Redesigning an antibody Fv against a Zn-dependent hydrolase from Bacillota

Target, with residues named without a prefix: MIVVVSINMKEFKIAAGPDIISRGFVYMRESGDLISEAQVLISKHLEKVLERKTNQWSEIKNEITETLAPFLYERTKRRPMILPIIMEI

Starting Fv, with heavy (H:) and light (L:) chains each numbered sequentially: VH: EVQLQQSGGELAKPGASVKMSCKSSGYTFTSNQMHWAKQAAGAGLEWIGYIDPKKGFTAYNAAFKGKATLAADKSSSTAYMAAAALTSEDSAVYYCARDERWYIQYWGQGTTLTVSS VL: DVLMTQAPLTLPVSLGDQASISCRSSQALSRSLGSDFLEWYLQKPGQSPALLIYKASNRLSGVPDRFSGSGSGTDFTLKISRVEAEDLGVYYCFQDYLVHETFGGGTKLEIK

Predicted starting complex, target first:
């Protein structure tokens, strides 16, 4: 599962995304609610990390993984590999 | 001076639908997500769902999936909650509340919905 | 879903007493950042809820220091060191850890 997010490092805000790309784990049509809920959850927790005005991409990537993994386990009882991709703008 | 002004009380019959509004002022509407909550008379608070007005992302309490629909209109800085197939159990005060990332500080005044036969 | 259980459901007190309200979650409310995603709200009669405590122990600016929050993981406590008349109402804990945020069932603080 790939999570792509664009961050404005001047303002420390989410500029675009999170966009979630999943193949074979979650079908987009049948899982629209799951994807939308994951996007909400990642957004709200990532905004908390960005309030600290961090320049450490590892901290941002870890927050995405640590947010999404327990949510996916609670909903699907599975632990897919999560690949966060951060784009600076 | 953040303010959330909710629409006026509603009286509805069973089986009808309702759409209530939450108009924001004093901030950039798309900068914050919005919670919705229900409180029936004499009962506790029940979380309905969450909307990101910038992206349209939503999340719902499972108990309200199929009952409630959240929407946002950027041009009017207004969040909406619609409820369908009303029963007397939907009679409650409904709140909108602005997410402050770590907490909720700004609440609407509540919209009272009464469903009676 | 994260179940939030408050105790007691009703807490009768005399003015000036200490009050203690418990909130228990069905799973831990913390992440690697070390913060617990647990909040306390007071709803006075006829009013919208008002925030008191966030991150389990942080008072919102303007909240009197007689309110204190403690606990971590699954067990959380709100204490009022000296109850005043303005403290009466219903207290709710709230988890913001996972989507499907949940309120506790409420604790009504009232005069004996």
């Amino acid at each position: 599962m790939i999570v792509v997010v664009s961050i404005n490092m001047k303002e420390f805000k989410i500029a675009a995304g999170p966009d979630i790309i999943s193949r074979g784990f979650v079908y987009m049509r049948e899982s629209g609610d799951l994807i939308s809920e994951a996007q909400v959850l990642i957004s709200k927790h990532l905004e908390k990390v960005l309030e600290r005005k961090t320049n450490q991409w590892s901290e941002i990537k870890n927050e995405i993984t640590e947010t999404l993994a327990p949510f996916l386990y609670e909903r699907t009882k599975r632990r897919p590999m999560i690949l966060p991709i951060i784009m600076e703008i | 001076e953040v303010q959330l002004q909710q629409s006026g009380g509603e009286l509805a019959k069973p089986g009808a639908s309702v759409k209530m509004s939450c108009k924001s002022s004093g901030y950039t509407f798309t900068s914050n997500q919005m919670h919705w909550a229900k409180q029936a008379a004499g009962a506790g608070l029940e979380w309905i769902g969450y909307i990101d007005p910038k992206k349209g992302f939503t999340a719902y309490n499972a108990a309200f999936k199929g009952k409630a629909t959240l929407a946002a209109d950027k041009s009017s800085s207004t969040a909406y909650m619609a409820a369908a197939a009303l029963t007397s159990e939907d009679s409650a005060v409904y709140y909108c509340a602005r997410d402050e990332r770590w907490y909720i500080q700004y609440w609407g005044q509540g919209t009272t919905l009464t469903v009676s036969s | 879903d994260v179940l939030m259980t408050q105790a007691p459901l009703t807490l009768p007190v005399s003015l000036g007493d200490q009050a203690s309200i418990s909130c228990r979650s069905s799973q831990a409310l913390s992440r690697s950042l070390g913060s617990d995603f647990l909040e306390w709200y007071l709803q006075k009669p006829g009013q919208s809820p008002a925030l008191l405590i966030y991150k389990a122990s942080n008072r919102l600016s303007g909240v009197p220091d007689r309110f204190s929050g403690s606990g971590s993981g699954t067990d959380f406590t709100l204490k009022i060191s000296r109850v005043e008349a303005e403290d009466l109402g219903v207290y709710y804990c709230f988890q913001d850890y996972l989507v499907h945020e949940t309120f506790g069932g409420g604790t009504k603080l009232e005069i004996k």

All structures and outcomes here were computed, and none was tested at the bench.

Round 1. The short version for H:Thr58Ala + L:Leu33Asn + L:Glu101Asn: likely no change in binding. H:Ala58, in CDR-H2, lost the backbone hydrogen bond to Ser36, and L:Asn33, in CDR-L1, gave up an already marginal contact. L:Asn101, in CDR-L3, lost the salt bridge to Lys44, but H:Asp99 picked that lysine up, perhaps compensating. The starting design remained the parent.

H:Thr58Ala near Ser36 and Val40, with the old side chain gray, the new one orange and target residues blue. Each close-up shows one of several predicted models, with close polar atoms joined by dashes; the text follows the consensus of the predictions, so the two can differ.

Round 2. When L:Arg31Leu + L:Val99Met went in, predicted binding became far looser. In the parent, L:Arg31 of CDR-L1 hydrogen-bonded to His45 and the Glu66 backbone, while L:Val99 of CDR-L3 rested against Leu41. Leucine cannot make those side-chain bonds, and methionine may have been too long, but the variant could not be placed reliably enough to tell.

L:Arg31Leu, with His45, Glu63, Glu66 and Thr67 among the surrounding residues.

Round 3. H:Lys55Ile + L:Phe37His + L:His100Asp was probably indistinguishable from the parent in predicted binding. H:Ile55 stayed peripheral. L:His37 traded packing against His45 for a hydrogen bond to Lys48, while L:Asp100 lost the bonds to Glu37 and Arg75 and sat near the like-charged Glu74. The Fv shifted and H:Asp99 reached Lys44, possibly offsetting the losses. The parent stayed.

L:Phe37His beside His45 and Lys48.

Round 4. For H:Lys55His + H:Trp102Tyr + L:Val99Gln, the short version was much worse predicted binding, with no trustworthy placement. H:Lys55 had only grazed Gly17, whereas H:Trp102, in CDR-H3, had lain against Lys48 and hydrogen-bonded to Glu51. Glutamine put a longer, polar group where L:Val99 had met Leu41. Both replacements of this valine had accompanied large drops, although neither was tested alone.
§
## PROBLEM DESCRIPTION
Output the listing above word for word, from the opening line through the line that contains "Target, with residues", and leave out everything after it.

## RESULT OF THE TASK
Redesigning an antibody Fv against a Zn-dependent hydrolase from Bacillota

Target, with residues named without a prefix: MIVVVSINMKEFKIAAGPDIISRGFVYMRESGDLISEAQVLISKHLEKVLERKTNQWSEIKNEITETLAPFLYERTKRRPMILPIIMEI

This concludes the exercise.